En 1981, François Mitterrand est élu président de la République et nomme ministre de la Justice Robert Badinter. Celui-ci, de confession juive, n'a que compassion pour les tueurs d'enfants qu'il a défendus avec acharnement les années passées et qui, grâce à lui, ne risqueront plus la guillotine, mais il voue une haine tenace envers Paul Touvier et reprend contre lui les poursuites judiciaires malgré sa grâce au nom de l’imprescriptibilité des « crimes contre l'humanité » : les sept otages fusillés à Rillieux étant juifs, Touvier aurait participé à « l'extermination des Juifs »...

Après son arrestation en 1989, la plupart des accusations lancées par les médias contre lui s'écroulent très rapidement après un simple examen des faits ; seule l'affaire de Rillieux reste. Pour ses accusateurs, ce n'est pas seulement Paul Touvier qui est accusé mais le « régime de Vichy » qu'il représente : c'est la politique anti-juive du gouvernement du Maréchal qui doit être condamnée comme criminelle et, pour cela, ils vont même essayer de faire oublier le rôle des Allemands dans l'affaire. Le 13 avril 1992, la chambre d'accusation de la Cour d'Appel de Paris rend un non-lieu en reconnaissant que, Vichy n'ayant jamais conduit une politique d'extermination des Juifs, on ne pouvait qualifier l'affaire de Rillieux de « crimes contre l'humanité ».

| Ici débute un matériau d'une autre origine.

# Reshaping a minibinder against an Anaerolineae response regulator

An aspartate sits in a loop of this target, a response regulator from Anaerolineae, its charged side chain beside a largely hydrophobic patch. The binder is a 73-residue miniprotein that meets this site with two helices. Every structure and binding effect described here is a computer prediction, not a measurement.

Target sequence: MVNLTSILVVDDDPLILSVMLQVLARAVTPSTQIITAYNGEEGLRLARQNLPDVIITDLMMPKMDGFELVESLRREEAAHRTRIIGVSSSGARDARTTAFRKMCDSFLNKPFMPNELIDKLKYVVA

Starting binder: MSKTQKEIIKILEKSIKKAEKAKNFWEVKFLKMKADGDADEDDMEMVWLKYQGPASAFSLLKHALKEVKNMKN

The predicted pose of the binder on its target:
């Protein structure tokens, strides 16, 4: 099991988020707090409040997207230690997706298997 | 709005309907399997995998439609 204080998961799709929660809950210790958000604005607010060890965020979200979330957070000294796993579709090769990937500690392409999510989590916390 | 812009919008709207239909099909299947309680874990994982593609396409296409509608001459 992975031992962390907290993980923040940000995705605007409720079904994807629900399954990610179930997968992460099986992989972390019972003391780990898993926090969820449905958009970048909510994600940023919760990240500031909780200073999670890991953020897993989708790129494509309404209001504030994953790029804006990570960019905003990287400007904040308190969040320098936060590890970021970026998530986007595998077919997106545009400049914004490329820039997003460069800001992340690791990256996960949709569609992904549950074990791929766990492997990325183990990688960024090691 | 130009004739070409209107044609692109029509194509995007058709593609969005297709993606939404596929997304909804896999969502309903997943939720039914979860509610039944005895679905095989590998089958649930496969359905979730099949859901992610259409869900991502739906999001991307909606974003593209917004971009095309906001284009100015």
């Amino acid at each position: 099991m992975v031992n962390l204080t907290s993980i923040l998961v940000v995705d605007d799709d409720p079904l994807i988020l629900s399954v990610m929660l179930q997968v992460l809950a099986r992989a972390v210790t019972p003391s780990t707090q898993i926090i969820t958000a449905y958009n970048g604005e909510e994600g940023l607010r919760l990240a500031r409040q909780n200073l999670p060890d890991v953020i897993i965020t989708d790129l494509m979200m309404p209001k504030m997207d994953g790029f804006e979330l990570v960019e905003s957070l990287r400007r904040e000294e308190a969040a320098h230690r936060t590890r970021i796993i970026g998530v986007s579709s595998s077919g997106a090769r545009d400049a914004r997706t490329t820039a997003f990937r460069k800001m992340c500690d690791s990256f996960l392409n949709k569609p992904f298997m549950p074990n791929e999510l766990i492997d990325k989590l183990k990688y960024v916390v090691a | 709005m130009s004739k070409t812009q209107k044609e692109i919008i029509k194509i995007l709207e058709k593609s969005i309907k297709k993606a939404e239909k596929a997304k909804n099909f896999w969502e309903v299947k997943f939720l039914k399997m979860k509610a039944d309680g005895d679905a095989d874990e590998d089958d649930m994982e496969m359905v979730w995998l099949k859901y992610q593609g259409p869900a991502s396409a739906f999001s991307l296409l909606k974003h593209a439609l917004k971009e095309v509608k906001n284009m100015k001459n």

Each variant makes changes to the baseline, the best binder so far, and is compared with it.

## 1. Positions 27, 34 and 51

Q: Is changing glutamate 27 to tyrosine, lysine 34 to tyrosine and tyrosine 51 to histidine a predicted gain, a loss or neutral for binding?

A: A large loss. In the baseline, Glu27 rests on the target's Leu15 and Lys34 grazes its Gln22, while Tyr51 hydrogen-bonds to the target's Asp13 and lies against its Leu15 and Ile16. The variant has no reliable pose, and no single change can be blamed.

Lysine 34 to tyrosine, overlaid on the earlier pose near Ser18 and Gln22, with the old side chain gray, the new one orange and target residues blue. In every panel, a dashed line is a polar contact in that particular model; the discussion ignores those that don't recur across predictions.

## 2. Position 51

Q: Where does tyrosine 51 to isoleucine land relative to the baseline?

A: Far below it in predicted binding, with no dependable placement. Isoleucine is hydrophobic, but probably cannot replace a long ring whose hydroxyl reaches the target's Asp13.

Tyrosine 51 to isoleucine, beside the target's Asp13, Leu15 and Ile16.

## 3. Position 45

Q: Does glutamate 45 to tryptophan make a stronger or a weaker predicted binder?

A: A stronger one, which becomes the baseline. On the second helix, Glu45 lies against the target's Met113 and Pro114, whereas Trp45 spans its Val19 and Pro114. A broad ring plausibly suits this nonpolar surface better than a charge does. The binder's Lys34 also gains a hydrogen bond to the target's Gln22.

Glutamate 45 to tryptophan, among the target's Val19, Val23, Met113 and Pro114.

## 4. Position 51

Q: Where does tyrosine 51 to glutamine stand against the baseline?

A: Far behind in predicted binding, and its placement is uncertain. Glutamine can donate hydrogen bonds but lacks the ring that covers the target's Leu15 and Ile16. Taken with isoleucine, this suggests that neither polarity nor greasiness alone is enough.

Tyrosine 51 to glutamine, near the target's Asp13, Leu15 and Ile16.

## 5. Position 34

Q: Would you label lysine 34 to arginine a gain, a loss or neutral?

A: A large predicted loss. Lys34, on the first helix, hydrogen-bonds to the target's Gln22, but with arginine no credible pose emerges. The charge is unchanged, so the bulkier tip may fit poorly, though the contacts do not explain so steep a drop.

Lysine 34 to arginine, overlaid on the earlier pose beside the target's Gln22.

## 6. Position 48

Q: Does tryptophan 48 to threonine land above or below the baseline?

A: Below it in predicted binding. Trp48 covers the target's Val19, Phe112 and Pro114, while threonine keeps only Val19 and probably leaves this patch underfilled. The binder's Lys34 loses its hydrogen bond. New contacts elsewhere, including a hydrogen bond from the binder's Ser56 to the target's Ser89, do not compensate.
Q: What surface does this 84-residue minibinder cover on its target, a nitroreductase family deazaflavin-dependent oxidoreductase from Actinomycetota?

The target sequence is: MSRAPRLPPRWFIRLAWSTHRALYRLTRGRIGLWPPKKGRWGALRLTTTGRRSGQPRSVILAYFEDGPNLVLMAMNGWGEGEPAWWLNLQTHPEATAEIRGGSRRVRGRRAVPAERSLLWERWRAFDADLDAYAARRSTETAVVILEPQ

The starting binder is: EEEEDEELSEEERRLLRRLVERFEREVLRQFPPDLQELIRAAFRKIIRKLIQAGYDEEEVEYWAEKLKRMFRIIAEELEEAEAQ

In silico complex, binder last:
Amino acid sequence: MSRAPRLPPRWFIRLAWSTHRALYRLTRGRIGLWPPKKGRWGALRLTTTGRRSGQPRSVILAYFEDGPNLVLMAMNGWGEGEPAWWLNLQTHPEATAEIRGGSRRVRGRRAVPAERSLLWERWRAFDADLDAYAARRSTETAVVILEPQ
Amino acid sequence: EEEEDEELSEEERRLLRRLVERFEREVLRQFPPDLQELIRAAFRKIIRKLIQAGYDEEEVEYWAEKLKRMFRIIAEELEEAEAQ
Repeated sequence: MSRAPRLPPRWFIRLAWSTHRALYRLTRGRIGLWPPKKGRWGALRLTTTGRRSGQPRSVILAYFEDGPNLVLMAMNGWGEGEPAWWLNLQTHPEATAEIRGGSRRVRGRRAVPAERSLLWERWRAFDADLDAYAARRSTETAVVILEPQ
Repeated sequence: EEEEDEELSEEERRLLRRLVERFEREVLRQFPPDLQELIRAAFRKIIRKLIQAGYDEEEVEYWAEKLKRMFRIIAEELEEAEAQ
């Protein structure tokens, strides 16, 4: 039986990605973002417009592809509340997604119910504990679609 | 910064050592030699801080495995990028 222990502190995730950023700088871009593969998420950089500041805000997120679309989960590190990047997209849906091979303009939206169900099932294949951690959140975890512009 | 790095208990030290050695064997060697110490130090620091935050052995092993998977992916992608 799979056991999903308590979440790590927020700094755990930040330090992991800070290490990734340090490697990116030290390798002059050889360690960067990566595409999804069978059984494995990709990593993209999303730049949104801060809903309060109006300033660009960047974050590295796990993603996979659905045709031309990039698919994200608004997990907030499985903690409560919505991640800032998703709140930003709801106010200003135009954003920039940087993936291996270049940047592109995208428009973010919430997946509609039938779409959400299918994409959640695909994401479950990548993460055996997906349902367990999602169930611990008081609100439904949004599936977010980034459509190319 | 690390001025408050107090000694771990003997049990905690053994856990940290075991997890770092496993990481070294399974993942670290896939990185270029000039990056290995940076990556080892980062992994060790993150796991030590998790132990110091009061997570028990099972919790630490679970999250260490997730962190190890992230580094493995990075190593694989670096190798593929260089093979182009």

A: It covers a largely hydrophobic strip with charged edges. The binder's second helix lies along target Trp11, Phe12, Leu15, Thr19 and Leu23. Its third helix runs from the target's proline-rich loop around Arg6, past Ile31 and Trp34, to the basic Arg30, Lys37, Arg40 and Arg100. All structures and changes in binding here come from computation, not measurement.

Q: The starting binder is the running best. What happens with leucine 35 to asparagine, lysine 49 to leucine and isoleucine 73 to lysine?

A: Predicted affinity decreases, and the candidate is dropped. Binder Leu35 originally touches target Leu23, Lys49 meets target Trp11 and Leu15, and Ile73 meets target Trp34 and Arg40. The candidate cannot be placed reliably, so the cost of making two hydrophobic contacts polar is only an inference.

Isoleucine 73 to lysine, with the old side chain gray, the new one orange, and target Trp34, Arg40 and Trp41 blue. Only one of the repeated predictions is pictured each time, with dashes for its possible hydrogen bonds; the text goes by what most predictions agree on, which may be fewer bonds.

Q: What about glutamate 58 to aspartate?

Évidemment, la presse est furieuse et s'acharne pour obtenir la cassation de l'arrêt de la Cour d'Appel, ce qu'elle obtient le 27 novembre 1992 par un retournement complet d'argumentaire : Touvier n'est plus Vichy, mais un complice des « nazis », et en tant que tel criminel contre l'humanité. On se souvient d'un seul coup de la pression allemande, mais celle-ci ne sert pas de circonstance atténuante mais aggravante. Ainsi, les juges de la cour d'assises de Versailles, probablement mieux choisis et dûment chapitrés, rendent enfin la décision que les journalistes (et surtout ceux qui les paient) attendent : Paul Touvier est condamné le 20 avril 1994 à la réclusion criminelle à perpétuité pour « crimes contre l'humanité », devenant ainsi le premier français condamné pour des actes qui ont déjà fait l'objet d'une grâce présidentielle.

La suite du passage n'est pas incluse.